The Critical Limb Ischemia Treatment Market is Segmented by Treatment Type, Including Devices (Embolic Protection Devices, Peripheral Dilatation Systems, and More), Drugs (Antiplatelet Drugs, Antihypertensive Agents, Lipid-Lowering Agents, and More), and Surgery (Bypass Surgery and Amputation), Along With Geography (North America, Europe, Asia-Pacific, and More). The Market Sizes and Forecasts are Provided in Terms of Value (USD).
Asia Pacific contributed 21.3% of global revenue in 2024 and is forecast to grow at a 9.1% CAGR, the fastest regional trajectory worldwide. China registered more than 1.1 million new peripheral artery disease admissions in 2024, 23% of whom presented with tissue loss, underscoring substantial unmet need. Over 60 home-grown peripheral devices obtained National Medical Products Administration clearance in 2024, and the critical limb ischemia treatment market size for China alone is expected to reach USD 1.2 billion by 2030, expanding 10.4% annually. Simultaneously, India's device-rule harmonization with EU MDR catalyzes foreign direct investment in cath-lab infrastructure; secondary-city hospitals are now equipped for DCB procedures that were previously limited to tertiary centers.

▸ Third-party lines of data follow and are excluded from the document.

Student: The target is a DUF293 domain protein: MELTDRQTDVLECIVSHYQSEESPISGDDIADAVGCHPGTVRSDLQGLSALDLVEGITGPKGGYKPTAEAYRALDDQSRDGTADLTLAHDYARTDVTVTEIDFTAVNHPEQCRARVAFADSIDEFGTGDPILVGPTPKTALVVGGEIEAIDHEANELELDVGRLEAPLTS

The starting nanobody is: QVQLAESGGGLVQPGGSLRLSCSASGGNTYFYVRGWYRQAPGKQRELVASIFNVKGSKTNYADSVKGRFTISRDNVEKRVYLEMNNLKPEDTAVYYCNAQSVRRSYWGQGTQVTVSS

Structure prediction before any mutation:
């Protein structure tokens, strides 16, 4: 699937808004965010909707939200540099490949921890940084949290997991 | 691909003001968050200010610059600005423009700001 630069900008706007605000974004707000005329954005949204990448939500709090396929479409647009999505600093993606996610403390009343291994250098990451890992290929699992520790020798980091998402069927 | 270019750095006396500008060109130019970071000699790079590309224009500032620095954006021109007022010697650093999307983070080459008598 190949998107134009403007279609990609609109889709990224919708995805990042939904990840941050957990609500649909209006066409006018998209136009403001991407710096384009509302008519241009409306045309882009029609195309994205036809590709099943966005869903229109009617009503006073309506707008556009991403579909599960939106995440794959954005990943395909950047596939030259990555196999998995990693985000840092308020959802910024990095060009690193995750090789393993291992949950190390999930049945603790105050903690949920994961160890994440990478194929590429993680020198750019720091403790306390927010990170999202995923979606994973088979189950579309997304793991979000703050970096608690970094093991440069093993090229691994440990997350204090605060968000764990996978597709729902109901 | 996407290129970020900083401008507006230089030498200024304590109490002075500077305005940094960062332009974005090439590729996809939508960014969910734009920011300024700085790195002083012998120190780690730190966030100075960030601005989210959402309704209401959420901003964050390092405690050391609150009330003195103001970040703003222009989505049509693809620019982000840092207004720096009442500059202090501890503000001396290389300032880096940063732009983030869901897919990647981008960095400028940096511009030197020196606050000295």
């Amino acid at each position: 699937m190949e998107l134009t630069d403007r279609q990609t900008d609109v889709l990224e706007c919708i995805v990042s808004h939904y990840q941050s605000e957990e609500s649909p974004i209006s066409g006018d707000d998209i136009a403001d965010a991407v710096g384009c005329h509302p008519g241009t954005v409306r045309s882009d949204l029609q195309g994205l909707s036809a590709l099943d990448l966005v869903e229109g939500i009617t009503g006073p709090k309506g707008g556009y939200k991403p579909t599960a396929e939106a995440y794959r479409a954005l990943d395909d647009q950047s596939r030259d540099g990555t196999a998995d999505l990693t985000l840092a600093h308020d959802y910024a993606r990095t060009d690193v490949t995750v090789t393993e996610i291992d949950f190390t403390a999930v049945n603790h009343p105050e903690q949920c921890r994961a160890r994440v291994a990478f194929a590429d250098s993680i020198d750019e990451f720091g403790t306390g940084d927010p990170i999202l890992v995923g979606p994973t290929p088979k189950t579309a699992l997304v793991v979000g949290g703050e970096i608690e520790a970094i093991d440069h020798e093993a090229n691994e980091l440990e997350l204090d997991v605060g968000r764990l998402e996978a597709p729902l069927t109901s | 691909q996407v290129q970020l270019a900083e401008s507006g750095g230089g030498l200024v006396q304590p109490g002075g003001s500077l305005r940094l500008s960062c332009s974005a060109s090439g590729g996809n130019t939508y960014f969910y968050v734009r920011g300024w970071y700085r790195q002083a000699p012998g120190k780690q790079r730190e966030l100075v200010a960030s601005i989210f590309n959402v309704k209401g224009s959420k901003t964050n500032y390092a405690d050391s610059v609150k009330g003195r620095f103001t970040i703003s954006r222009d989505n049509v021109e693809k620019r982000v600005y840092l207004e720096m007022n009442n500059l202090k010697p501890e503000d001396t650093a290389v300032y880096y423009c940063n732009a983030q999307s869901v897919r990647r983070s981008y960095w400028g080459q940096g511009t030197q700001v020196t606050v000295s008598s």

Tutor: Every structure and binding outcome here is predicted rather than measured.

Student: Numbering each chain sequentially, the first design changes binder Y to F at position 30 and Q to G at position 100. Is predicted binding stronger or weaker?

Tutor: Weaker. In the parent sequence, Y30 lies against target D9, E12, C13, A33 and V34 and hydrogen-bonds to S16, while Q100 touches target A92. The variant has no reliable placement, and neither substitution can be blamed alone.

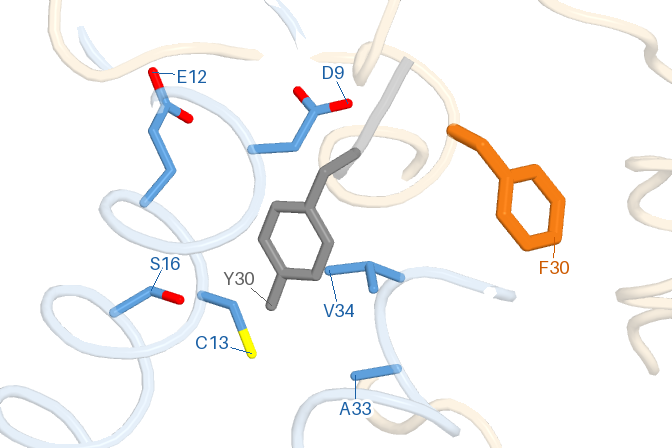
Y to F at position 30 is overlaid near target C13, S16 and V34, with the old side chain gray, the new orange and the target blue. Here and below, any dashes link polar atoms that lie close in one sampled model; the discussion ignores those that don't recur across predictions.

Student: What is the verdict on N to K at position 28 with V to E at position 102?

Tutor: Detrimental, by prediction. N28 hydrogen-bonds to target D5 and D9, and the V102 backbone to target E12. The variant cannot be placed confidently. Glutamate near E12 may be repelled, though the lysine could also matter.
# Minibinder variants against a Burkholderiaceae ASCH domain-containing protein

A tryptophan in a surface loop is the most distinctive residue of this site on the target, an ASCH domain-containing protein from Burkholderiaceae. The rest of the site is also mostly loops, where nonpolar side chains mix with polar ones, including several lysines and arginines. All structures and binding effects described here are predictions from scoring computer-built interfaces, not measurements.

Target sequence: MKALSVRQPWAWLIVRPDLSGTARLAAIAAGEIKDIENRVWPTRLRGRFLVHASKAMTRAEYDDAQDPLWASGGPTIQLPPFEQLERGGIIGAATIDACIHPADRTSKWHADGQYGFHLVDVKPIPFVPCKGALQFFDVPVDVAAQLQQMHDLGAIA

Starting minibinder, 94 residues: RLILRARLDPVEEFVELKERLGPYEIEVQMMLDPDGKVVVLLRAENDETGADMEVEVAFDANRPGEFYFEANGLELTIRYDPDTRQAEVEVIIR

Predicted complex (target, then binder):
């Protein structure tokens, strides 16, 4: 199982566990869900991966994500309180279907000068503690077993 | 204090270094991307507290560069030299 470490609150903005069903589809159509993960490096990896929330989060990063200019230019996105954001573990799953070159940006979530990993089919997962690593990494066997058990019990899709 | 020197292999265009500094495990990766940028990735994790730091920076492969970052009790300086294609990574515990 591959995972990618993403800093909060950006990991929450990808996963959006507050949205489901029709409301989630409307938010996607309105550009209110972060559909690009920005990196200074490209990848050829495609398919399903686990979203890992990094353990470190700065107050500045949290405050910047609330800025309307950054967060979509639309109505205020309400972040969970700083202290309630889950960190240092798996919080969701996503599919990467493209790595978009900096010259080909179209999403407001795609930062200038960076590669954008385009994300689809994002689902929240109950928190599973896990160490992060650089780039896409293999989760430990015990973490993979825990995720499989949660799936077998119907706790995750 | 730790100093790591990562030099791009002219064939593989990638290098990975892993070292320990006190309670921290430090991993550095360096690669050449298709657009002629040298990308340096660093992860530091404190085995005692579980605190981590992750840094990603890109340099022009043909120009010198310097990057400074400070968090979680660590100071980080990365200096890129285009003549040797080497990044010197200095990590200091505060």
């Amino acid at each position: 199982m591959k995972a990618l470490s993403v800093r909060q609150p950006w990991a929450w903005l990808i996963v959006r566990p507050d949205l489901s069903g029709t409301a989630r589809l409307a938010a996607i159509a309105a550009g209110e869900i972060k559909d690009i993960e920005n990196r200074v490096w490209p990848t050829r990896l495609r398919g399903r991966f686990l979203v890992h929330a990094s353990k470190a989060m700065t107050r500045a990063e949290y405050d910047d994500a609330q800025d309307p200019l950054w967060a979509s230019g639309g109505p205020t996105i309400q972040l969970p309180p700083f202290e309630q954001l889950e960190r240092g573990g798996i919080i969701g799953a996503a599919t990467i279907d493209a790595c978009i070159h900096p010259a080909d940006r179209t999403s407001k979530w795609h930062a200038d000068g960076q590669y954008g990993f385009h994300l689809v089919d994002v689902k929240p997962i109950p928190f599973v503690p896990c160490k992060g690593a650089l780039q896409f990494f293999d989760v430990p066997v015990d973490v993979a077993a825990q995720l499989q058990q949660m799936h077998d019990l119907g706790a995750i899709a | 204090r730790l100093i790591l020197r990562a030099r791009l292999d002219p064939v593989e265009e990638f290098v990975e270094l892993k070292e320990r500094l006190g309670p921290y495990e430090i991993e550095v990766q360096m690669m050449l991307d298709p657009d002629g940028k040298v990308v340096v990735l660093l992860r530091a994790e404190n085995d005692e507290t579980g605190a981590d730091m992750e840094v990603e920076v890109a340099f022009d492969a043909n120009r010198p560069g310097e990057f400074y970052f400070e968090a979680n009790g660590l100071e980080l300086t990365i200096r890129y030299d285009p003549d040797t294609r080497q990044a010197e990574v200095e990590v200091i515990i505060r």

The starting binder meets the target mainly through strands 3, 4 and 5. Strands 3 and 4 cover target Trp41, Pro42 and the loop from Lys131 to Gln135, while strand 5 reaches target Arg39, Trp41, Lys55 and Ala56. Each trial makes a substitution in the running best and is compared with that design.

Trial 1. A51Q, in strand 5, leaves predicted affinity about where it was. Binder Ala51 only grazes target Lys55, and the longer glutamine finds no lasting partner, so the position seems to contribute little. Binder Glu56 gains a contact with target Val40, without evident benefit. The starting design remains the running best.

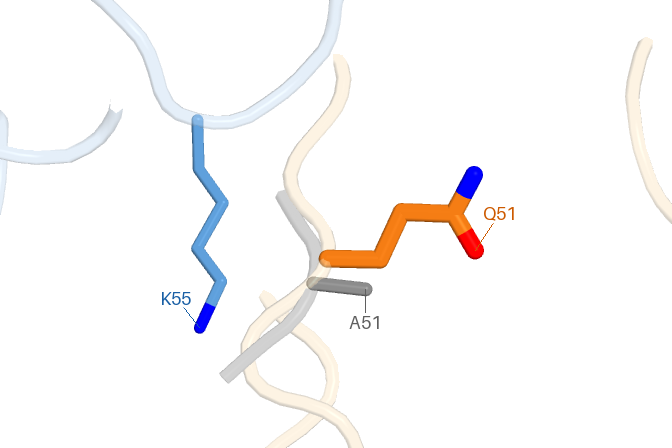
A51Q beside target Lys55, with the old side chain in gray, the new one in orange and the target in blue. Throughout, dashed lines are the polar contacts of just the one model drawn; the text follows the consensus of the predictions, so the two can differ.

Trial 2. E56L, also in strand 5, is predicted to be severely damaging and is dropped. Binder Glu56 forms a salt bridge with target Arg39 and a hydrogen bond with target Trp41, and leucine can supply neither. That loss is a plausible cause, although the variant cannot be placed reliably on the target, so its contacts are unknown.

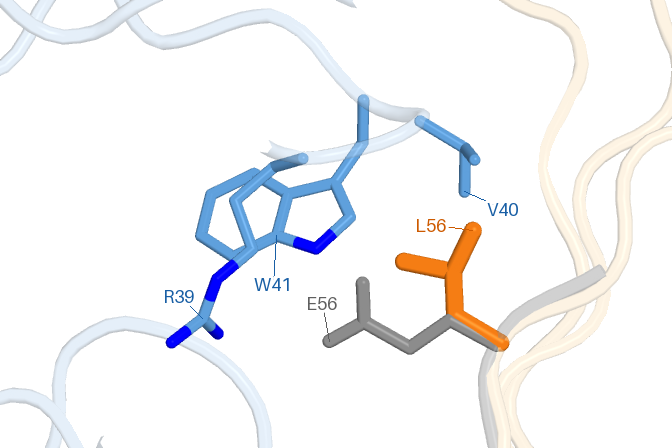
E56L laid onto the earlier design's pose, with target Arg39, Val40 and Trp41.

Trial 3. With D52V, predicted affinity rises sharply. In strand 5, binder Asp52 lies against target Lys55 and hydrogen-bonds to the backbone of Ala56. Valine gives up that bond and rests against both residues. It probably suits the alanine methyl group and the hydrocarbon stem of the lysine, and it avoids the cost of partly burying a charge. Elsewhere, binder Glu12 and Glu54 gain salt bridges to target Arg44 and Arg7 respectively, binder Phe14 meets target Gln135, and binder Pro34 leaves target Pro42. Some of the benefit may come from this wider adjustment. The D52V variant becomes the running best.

North America retained 46.4% of global revenue in 2024 due to favorable reimbursement, mature limb-salvage networks, and early adoption of breakthrough platforms such as LimFlow's arterialization and AI triage algorithms. The region will continue to expand at 6.4% CAGR as Medicare's bundled payment models reward long-term amputation-free survival-metrics strongly correlated with high-cost device utilization. European markets are navigating regulatory turbulence: PFAS restrictions could contract supply of vascular grafts, but the EU's fast-track designation for resorbable polymers may mitigate long-term disruption. Nonetheless, price-control policies in France and Germany dampen ASP expansion, capping European CAGR at 4.2%. Elsewhere, Latin America and the Middle East & Africa remain early-stage; Brazil's public-hospital procurement now authorizes DCBs in 10 states, while Gulf Cooperation Council tenders increasingly bundle IVL and wound-care consumables, signaling gradual diversification away from amputation-dominant paradigms.